CAIRO (Reuters) - Libyan factions have tentatively agreed on an Egyptian-brokered roadmap to heal divisions, Egypt said, though the failure to engineer a meeting between two key figures has cast a shadow on the diplomatic push.
The deal comes after months of diplomatic efforts by Egypt, culminating this week with visits by Prime Minister Fayez Seraj of the U.N.-backed government in Tripoli, and Khalifa Haftar, a military commander supported by eastern factions.
After meeting separately with senior Egyptian military officials the two men had been set to sit together in a session late on Tuesday, then failed to meet due to last-minute differences.
Three Egyptian sources involved in the talks told Reuters that Seraj and Haftar had agreed to honor a plan to create a joint committee to negotiate reconciliation and elections by February 2018, despite lingering tensions.
“The two sides have agreed. I have doubts about the implementation as the atmosphere between them is ... tense but we hope the opposite happens,” said one of the sources.
Seraj said in a statement late on Wednesday that he had been informed of Haftar’s refusal to meet “without the provision of any justifications.”

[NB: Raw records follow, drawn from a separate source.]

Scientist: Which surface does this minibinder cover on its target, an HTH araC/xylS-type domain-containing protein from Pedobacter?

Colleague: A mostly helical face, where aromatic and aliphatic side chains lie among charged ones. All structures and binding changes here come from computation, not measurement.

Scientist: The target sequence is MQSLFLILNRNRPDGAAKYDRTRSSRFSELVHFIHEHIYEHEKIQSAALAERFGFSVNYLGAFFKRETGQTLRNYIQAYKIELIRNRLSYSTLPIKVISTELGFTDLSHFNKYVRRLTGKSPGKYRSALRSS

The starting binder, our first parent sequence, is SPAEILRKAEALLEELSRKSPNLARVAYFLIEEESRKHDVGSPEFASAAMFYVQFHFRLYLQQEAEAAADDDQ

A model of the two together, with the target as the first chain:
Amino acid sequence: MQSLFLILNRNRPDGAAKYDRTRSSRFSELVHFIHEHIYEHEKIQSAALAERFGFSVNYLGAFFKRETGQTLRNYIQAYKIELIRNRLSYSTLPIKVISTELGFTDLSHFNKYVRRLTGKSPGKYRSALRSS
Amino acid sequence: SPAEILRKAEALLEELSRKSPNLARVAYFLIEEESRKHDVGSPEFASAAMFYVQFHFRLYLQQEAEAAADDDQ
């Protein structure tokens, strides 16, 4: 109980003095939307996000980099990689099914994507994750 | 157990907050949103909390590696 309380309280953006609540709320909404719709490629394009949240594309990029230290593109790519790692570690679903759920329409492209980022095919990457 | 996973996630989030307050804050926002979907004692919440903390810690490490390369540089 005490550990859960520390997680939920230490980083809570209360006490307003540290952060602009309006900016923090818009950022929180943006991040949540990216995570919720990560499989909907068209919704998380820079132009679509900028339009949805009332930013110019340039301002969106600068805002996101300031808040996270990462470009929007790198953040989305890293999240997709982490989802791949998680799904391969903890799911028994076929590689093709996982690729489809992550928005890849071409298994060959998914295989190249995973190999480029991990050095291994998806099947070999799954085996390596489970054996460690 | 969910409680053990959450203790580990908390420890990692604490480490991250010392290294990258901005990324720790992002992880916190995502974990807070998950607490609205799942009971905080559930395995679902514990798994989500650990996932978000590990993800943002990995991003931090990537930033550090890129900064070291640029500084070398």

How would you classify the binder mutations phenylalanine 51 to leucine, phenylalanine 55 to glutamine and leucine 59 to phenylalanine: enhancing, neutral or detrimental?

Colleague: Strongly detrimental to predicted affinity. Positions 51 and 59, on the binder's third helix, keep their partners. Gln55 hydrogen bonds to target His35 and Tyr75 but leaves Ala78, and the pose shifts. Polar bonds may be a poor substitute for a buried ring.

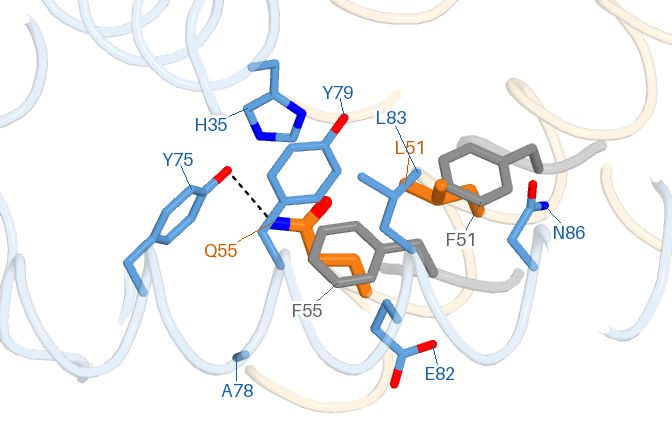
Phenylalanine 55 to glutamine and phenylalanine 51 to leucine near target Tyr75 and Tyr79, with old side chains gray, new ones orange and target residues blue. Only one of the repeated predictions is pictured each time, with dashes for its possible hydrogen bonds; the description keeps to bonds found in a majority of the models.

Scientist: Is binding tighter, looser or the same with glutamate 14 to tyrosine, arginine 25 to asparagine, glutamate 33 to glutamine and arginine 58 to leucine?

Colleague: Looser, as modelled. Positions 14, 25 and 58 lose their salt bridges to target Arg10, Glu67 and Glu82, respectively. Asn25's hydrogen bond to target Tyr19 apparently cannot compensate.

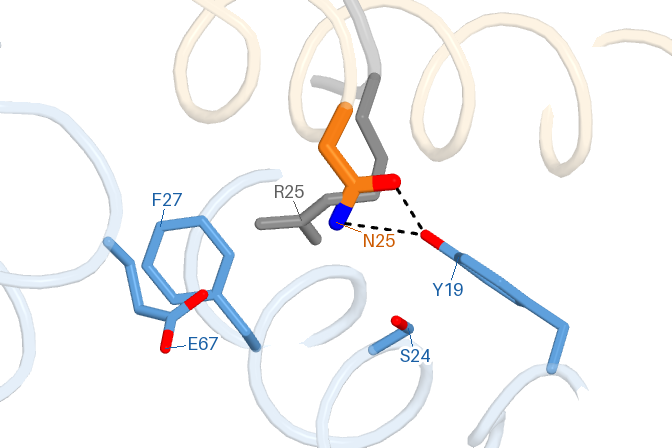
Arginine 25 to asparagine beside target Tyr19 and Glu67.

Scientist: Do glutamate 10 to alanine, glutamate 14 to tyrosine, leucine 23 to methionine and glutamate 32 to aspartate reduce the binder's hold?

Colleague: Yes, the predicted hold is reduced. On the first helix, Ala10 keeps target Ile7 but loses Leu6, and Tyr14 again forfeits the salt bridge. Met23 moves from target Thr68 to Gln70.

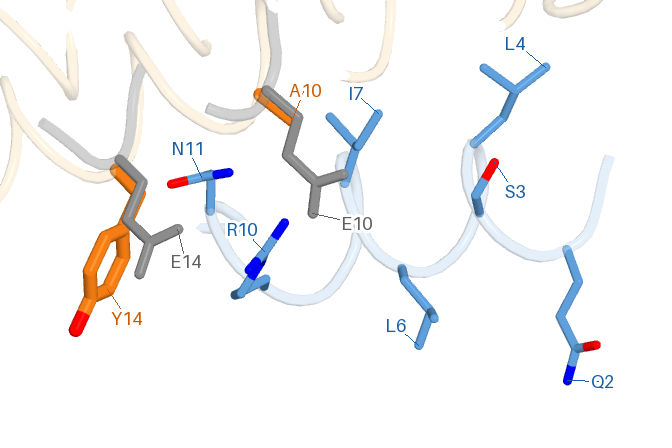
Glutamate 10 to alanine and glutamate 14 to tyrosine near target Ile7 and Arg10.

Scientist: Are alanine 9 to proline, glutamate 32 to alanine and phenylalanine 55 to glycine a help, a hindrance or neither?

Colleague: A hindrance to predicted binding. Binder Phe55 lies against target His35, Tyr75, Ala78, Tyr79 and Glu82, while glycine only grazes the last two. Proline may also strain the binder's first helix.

“We hoped that it would be an entry point to a solution to end the state of division and lift suffering of the nation and the people,” he said. Despite this, he said, “we affirm that we are moving forward in our efforts for reconciliation and to end the crisis.”
Concerned about the spread of chaos from its western neighbor, Egypt has made stabilizing Libya a priority and has hosted a flurry of meetings in recent months bringing together Libyan politicians from east and west.
The Tripoli-based Government of National Accord’s (GNA) leadership, the Presidential Council, is made up of nine members who are meant to represent different geographical regions and political groupings within Libya.
But the U.N.-backed Council has been bitterly divided, with two of its number mostly boycotting proceedings, and different members regularly issuing contradictory statements.
Haftar is a figurehead for factions in eastern Libya but harbors national ambitions and once fought beside long-time leader Muammar Gaddafi. He has shunned the GNA but enjoys close ties with Egypt, which supports his tough approach to Islamic State and other militant groups.
Egypt has refrained from endorsing the GNA, with officials saying it is up to the Libyans to decide on their government.
LACK OF TRUST
According to a statement released by the Egyptian Armed Forces late on Tuesday, Seraj, Haftar and Agila Saleh, speaker of the eastern parliament allied to the commander, agreed to establish a committee tasked with forming a power-sharing arrangement.
The joint committee will include at least 15 members of the Tripoli-based State Council, a consultative body aligned with the GNA, and at least 15 members of the eastern parliament.
The roadmap envisages that any power-sharing deal be reflected in an revised constitution followed by presidential and parliamentary elections no later than February 2018.
Under the plan, Seraj, Haftar and Saleh would keep their posts until the elections.
Egypt would broker the talks, but it was unclear how successful they could be given the depth of mistrust.
Tarek al-Jaroushi, a member of Libya’s eastern parliament who was in Cairo, confirmed the plan, but his comments suggested confidence was low.
“Seraj must return to the legitimacy of (the eastern) parliament if he really is looking for a Government of National Accord that secures the rights of all Libyans,” he told Reuters.
Libya began to descend into factional chaos after the 2011 uprising that, with NATO backing, ultimately toppled Gaddafi.
Since its arrival in Tripoli early last year, the GNA has struggled to assert its authority among rival armed factions reluctant to cede power. Haftar’s forces have extended their control to the west and have threatened to march on Tripoli.
The GNA also faces challenges from a third self-declared government led by Khalifa Ghwell and supported by Misratan militias.
Those militias are among Libya’s most powerful but are widely seen as sympathetic to the Muslim Brotherhood, which is banned in Egypt.
With Egypt reluctant to engage with Islamists of any stripe, it was unclear whether even if Haftar and Seraj could be reconciled, that would be enough to bring peace to Libya.